図1. SrcはTyr-1325のリン酸化を介してNR1/NR2A受容体のチャネル活性を増強する。

A) ホールセルパッチクランプ法の模式図。

B) HEK293細胞に再構成したNR1/NR2A受容体のチャネル電流。

灰色は測定開始から3分後の電流、黒は測定開始から20分後の電流。

灰色の横棒はagonist投与時間(500ms)、縦棒は100pA。

C) 各NR1/NR2A電流の測定開始から3分間の電流の平均を1とした時の電流の推移。

図2. NR2A-Y1325Fマウスは抗うつ様行動を示す。

A) 強制水泳試験における無勤時間。

B) 線条体におけるDARPP-32のThr-34のリン酸化。

C) 線条体神経におけるモデル図。

図3. NR2A-Y1325Fマウスはモリス水迷路試験における空間学習の向上を示す。

A) トレーニングセッションにおける足場に到達するまでの距離。

B) トレーニング2日目、4日目、および6日目のプローブテストにおける成績。

C) 海馬におけるNR2Bのチロシンリン酸化。

　本論文は2章から成る。
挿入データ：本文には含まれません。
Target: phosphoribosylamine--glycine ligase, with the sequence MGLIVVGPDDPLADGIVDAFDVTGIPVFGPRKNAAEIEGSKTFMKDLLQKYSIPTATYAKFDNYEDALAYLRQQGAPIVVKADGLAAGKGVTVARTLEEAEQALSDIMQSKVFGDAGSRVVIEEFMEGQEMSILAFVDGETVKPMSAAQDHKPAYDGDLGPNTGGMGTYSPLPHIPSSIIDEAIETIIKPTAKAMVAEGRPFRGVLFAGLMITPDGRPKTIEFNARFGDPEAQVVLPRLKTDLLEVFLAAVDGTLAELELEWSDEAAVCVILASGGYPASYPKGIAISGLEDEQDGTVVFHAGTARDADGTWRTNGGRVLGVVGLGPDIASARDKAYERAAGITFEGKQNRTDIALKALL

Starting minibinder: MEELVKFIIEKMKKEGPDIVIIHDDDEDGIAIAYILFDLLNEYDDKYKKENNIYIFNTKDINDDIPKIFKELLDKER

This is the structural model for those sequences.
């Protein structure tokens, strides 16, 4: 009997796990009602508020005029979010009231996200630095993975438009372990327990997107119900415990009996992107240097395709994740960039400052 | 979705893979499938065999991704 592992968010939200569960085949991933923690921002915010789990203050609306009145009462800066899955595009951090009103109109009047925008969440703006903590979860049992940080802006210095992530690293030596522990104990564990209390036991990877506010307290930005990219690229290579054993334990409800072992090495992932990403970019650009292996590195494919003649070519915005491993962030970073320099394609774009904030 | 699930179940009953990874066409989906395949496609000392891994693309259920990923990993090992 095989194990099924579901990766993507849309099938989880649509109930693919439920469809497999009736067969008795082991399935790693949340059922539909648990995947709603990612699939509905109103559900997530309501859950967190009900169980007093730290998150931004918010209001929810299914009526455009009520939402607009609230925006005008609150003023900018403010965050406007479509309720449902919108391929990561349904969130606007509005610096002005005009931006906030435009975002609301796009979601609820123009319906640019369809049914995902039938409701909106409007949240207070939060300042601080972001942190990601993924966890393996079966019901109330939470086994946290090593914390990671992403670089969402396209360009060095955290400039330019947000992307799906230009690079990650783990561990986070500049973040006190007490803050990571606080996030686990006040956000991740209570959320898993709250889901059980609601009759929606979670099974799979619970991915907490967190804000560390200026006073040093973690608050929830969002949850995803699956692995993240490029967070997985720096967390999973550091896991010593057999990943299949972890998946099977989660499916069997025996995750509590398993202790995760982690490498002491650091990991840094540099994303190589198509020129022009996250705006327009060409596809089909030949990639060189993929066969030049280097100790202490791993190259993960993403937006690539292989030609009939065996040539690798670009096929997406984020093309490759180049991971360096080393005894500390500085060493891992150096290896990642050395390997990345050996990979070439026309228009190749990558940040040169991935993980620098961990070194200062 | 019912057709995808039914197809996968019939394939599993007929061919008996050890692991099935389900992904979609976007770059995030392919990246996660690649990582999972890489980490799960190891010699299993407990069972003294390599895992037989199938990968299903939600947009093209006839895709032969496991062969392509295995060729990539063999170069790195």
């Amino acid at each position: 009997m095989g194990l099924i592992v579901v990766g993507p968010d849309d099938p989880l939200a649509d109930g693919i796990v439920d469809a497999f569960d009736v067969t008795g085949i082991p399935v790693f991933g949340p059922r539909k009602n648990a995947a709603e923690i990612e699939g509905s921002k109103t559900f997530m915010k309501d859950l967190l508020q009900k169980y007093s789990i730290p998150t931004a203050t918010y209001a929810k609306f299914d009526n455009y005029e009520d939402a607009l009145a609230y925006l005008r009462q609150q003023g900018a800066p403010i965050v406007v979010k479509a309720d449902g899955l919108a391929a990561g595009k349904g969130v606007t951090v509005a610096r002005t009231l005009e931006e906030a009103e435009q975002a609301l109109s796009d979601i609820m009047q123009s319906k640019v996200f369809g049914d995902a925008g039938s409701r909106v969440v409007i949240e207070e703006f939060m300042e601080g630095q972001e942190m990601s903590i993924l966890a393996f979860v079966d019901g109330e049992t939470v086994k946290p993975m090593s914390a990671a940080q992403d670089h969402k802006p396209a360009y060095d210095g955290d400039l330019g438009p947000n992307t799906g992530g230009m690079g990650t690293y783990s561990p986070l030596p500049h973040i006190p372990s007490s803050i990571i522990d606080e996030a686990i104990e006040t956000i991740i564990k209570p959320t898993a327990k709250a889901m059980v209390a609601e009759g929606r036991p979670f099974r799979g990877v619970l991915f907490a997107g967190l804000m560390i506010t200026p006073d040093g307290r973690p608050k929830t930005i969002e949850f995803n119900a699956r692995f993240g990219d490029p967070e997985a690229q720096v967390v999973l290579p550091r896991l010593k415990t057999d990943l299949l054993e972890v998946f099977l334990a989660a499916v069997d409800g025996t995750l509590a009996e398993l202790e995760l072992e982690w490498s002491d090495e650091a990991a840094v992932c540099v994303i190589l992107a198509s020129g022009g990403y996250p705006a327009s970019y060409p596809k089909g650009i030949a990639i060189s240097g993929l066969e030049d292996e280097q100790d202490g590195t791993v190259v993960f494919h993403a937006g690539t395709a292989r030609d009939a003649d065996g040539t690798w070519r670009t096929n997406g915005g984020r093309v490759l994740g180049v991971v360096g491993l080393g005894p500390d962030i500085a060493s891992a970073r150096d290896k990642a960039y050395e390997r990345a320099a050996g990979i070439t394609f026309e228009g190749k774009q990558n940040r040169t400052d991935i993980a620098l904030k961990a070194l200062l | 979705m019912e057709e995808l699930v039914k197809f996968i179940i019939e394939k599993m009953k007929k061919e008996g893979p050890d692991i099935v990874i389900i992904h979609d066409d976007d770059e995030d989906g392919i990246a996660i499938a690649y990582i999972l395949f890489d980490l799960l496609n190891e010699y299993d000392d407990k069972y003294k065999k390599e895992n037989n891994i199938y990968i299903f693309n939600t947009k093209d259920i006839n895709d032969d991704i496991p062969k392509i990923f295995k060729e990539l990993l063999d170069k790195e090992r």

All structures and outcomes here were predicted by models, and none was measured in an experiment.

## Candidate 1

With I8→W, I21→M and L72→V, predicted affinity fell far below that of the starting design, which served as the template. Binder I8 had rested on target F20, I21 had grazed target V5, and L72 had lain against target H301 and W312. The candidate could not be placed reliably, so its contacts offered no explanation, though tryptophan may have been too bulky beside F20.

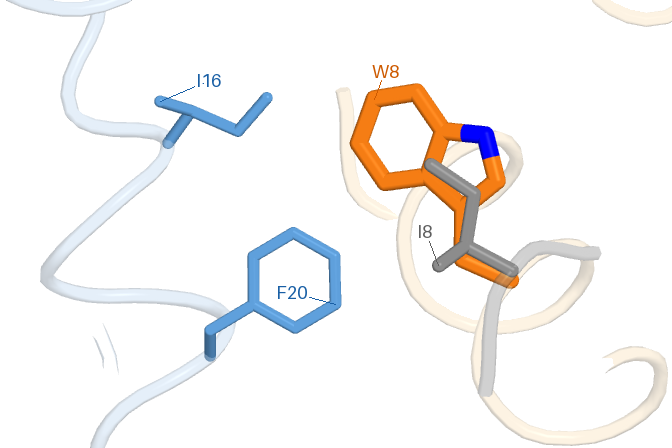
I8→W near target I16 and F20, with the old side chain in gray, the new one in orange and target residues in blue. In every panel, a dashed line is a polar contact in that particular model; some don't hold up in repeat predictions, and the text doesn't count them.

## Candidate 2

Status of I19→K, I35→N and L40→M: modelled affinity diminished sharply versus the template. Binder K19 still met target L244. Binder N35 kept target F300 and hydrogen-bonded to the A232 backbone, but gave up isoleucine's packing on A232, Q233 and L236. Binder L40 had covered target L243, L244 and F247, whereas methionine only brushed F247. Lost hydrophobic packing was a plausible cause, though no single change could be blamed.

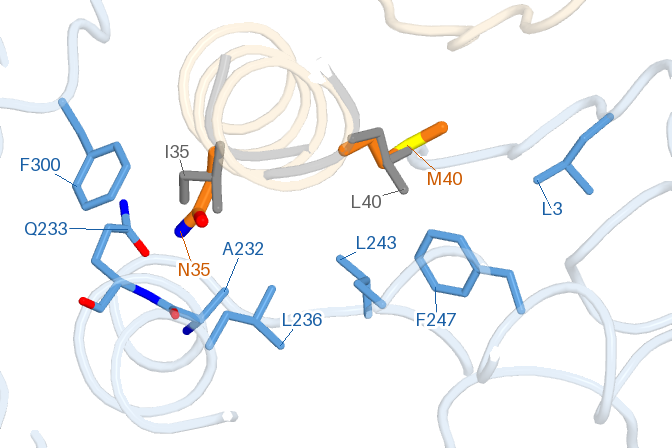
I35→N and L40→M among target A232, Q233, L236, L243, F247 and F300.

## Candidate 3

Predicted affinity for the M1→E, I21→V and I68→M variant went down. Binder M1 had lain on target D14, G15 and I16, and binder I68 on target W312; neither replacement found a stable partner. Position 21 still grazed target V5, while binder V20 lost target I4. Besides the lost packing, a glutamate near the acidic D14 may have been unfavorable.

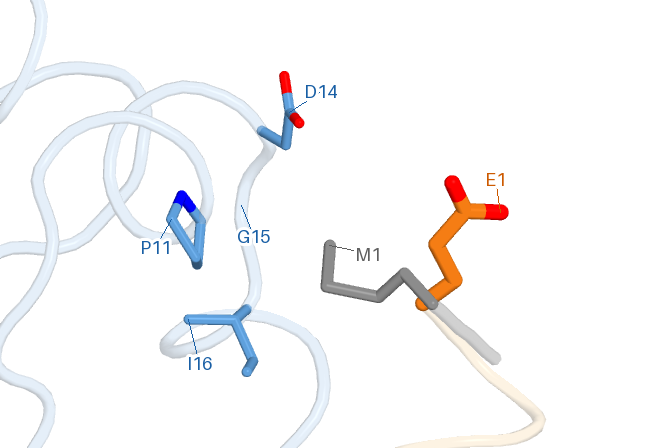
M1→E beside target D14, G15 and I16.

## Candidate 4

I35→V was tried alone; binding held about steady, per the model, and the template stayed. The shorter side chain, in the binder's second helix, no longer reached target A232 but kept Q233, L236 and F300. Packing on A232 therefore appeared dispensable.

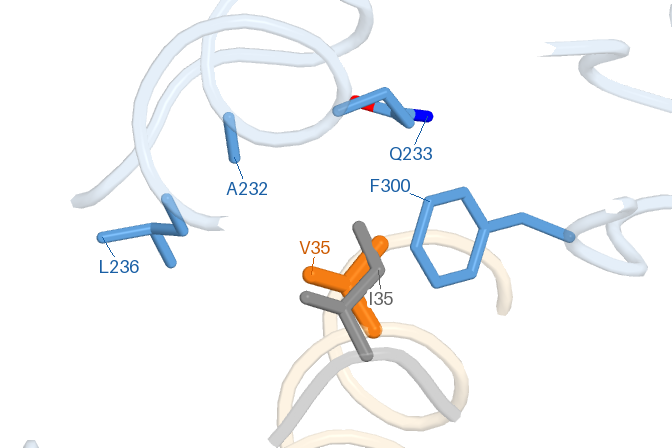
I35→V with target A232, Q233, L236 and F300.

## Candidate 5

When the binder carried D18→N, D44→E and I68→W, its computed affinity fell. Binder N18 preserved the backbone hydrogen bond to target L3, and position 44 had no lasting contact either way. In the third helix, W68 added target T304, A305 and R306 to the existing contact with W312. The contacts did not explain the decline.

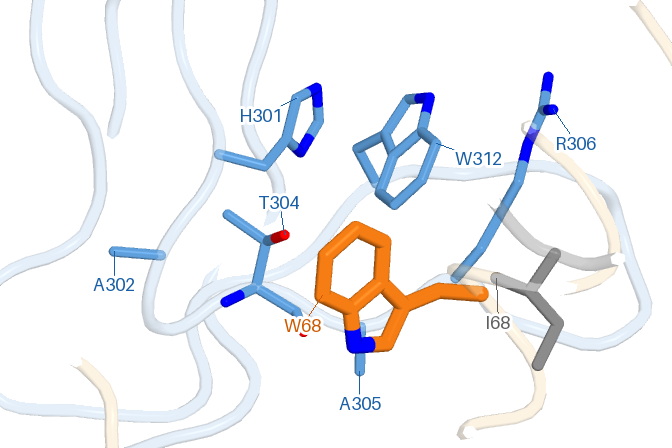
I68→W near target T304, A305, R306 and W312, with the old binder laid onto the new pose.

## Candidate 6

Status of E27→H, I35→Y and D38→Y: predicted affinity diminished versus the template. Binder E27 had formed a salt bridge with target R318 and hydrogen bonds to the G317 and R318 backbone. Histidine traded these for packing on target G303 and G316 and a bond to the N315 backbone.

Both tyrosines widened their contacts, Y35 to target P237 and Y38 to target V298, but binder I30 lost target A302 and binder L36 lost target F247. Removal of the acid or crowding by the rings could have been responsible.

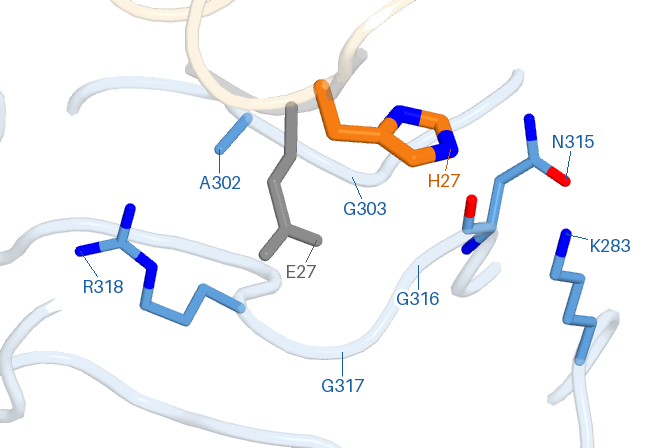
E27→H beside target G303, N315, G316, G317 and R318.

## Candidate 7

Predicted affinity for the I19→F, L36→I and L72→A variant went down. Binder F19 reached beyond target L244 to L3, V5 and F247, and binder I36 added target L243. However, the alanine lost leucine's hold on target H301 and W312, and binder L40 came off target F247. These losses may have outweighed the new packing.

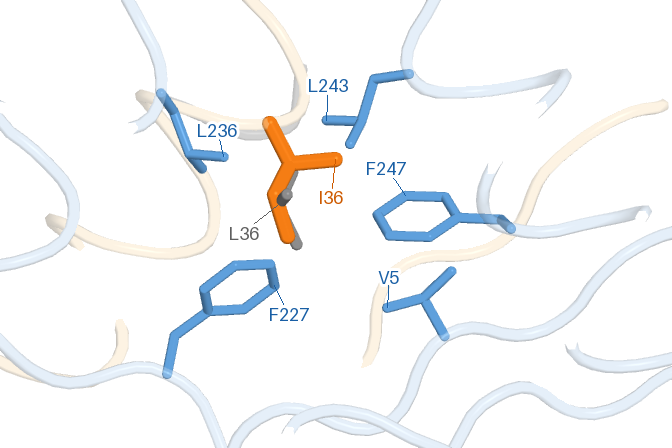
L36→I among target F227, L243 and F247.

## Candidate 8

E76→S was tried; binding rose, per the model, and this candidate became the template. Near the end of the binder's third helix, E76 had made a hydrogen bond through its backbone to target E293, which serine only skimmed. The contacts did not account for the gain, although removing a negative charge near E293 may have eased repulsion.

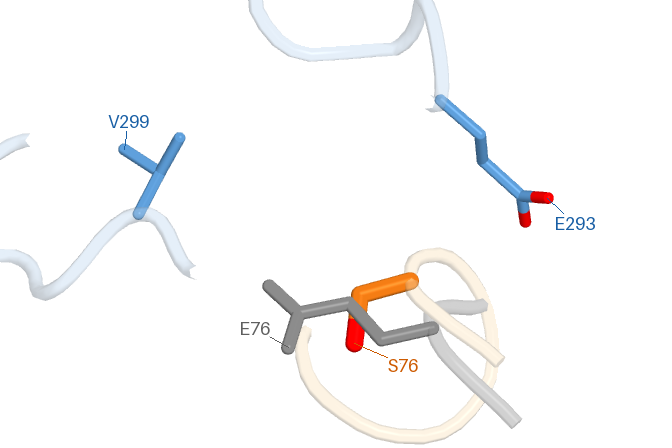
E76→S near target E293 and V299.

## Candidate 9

第1章では、NMDA受容体サブユニットNR2AのSrc型チロシンキナーゼ標的残基の同定とその機能解析を行っている。第2章では、マウス個体を用い、NR2Aチロシンリン酸化の脳高次機能における役割を解析している。

　第1章では、SrcによるNR2Aのリン酸化標的残基について同定を試み、細胞内における3つの標的残基を同定している。また、その中で最も主要なSrc型キナーゼの標的残基であるTyr-1325が、マウス脳においてSrcおよびFyn依存的にリン酸化されていることを示している。さらに、同定した3つの標的チロシン残基がNMDA受容体チャネル活性のSrcによる増強に関与している可能性を電気生理学的に検討している。その結果、NR2A-Y1325F変異体ではSrcによるNR1/NR2Aチャネル電流の増強が誘導されないことから、SrcがNR2AのTyr-1325のリン酸化を介してNMDA受容体のチャネル活性を調節すると結論付けている。また、学習・記憶の基盤になる現象であると考えられているシナプス可塑性にTyr-1325のリン酸化が関連していることを示している。本章における解析結果から、Tyr-1325のリン酸化に着目することにより、これまでに解析が困難であったNR2Aのチロシンリン酸化によるNMDA受容体チャネルの構造変化の検討や、マウス個体における重要性の検討などが可能となった。NR2AのTyr-1325がNMDA受容体のチャネル活性の調節に重要であることを見出した本研究の知見は、今後のNMDA受容体機能調節の解明に大きく寄与するものである。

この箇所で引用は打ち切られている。